#### Action item
In the records below, the relevant part opens with the line containing "F36->L beside the" and closes with the line containing "R40->N near the target's S15, F16 and L157."; print that part exactly and only, without its pictures.

#### The data

- - - -

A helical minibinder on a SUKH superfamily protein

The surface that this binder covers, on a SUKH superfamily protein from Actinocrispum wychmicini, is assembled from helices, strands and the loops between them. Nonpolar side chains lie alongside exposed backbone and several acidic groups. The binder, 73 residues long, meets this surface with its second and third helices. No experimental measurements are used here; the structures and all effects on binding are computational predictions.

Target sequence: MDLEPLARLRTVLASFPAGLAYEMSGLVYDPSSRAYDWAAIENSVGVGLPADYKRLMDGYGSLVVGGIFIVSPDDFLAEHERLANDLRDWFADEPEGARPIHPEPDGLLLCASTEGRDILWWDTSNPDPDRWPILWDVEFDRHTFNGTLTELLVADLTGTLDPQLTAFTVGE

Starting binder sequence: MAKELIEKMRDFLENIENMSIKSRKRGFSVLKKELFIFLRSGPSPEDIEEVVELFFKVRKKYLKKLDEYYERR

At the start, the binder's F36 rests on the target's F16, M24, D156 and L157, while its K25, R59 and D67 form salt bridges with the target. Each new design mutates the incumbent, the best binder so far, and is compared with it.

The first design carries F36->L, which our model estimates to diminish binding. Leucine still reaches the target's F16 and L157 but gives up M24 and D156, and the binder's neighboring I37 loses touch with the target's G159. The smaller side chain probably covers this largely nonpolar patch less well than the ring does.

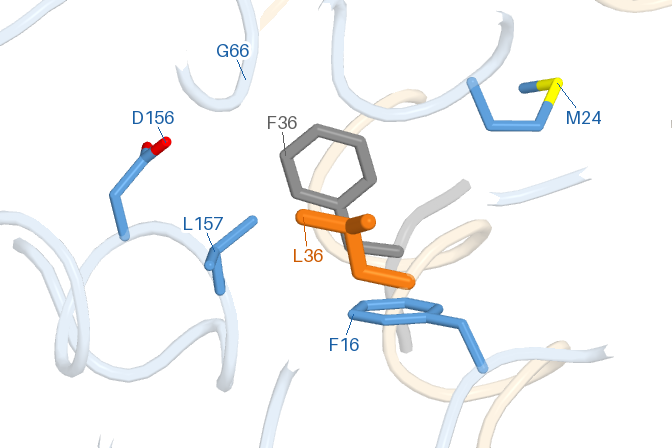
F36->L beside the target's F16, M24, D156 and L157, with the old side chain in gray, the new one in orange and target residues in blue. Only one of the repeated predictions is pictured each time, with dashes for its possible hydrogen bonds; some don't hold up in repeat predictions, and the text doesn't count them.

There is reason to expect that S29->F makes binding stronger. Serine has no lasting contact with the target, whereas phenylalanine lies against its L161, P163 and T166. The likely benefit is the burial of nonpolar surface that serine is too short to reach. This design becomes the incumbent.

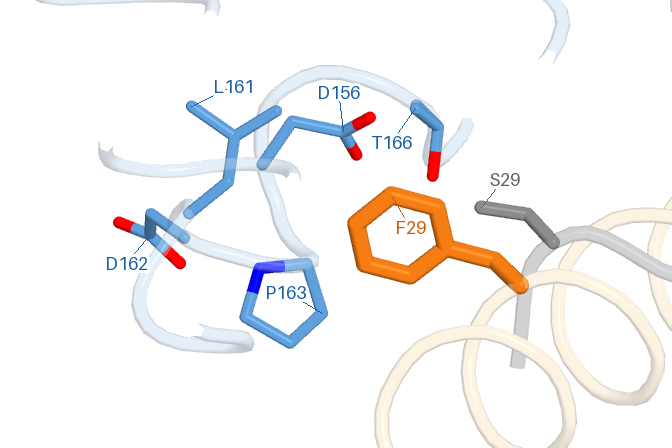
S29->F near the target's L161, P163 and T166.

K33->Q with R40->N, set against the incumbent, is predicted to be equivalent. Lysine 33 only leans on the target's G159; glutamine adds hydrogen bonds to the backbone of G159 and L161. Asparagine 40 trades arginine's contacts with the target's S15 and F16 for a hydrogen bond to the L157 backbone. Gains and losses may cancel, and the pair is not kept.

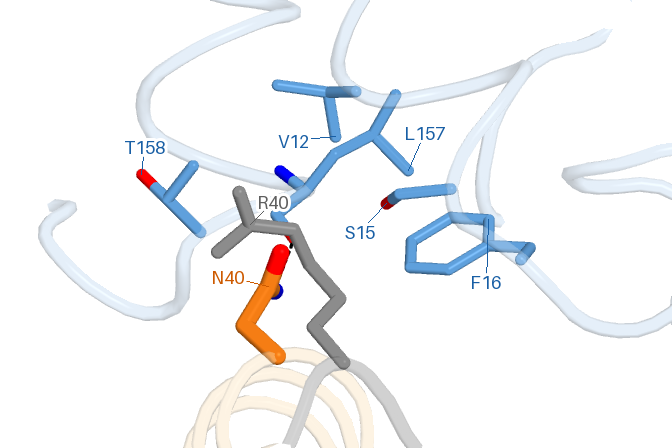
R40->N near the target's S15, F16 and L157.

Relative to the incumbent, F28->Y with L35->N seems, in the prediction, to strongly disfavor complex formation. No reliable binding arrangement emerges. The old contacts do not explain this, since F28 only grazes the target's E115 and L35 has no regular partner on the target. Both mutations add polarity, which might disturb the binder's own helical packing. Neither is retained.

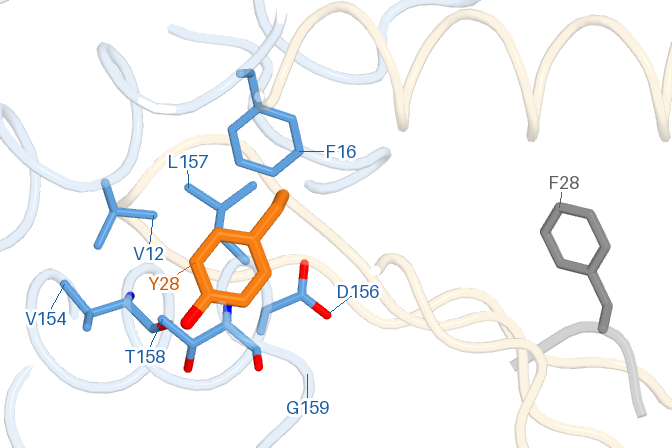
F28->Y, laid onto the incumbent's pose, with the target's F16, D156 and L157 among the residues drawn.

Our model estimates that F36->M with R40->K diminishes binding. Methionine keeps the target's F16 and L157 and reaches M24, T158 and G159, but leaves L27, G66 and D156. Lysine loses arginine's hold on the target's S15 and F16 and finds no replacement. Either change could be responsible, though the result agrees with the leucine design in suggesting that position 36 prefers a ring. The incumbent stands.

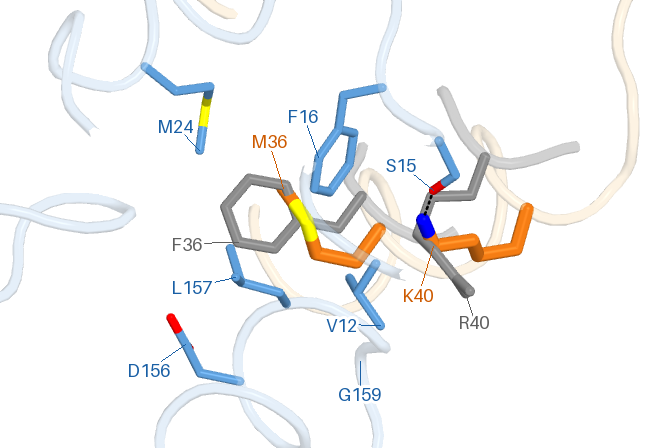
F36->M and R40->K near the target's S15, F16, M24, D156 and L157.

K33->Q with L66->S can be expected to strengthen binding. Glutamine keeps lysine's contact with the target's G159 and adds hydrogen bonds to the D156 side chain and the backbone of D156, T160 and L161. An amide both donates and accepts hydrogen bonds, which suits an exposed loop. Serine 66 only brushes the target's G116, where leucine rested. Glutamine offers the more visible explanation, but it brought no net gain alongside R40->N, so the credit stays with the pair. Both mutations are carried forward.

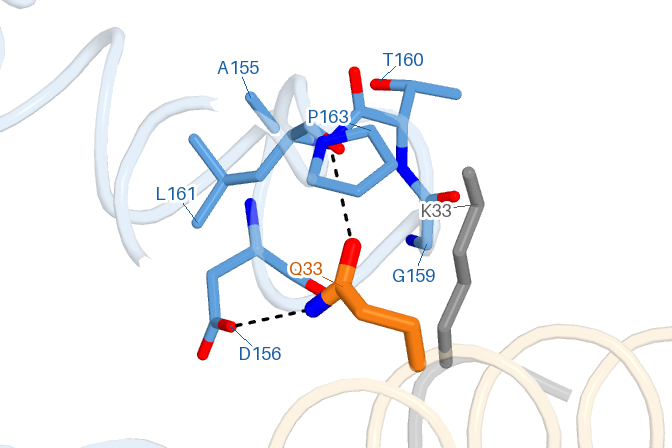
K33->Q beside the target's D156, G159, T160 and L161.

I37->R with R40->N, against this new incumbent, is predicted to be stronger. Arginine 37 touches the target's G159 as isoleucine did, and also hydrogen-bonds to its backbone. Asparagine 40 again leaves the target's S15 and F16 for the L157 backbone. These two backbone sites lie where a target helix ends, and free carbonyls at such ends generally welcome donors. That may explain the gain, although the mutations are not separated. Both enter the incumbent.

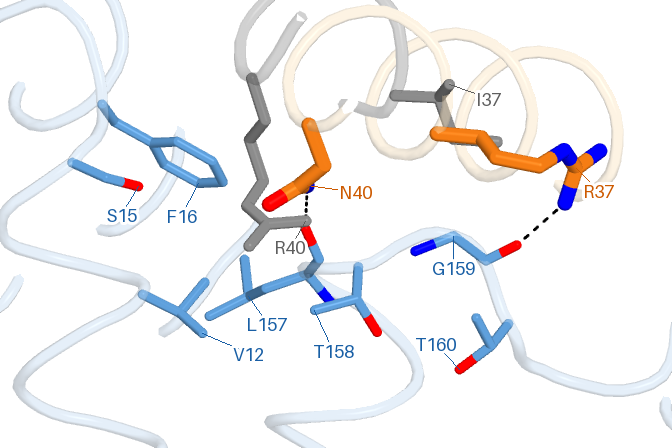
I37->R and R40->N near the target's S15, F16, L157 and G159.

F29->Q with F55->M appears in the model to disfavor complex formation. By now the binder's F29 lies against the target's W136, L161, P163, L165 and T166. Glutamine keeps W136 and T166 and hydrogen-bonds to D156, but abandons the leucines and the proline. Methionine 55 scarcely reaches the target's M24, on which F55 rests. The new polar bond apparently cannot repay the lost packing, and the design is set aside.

- - - -

#### Response box
F36->L beside the target's F16, M24, D156 and L157, with the old side chain in gray, the new one in orange and target residues in blue. Only one of the repeated predictions is pictured each time, with dashes for its possible hydrogen bonds; some don't hold up in repeat predictions, and the text doesn't count them.

There is reason to expect that S29->F makes binding stronger. Serine has no lasting contact with the target, whereas phenylalanine lies against its L161, P163 and T166. The likely benefit is the burial of nonpolar surface that serine is too short to reach. This design becomes the incumbent.

S29->F near the target's L161, P163 and T166.

K33->Q with R40->N, set against the incumbent, is predicted to be equivalent. Lysine 33 only leans on the target's G159; glutamine adds hydrogen bonds to the backbone of G159 and L161. Asparagine 40 trades arginine's contacts with the target's S15 and F16 for a hydrogen bond to the L157 backbone. Gains and losses may cancel, and the pair is not kept.

R40->N near the target's S15, F16 and L157.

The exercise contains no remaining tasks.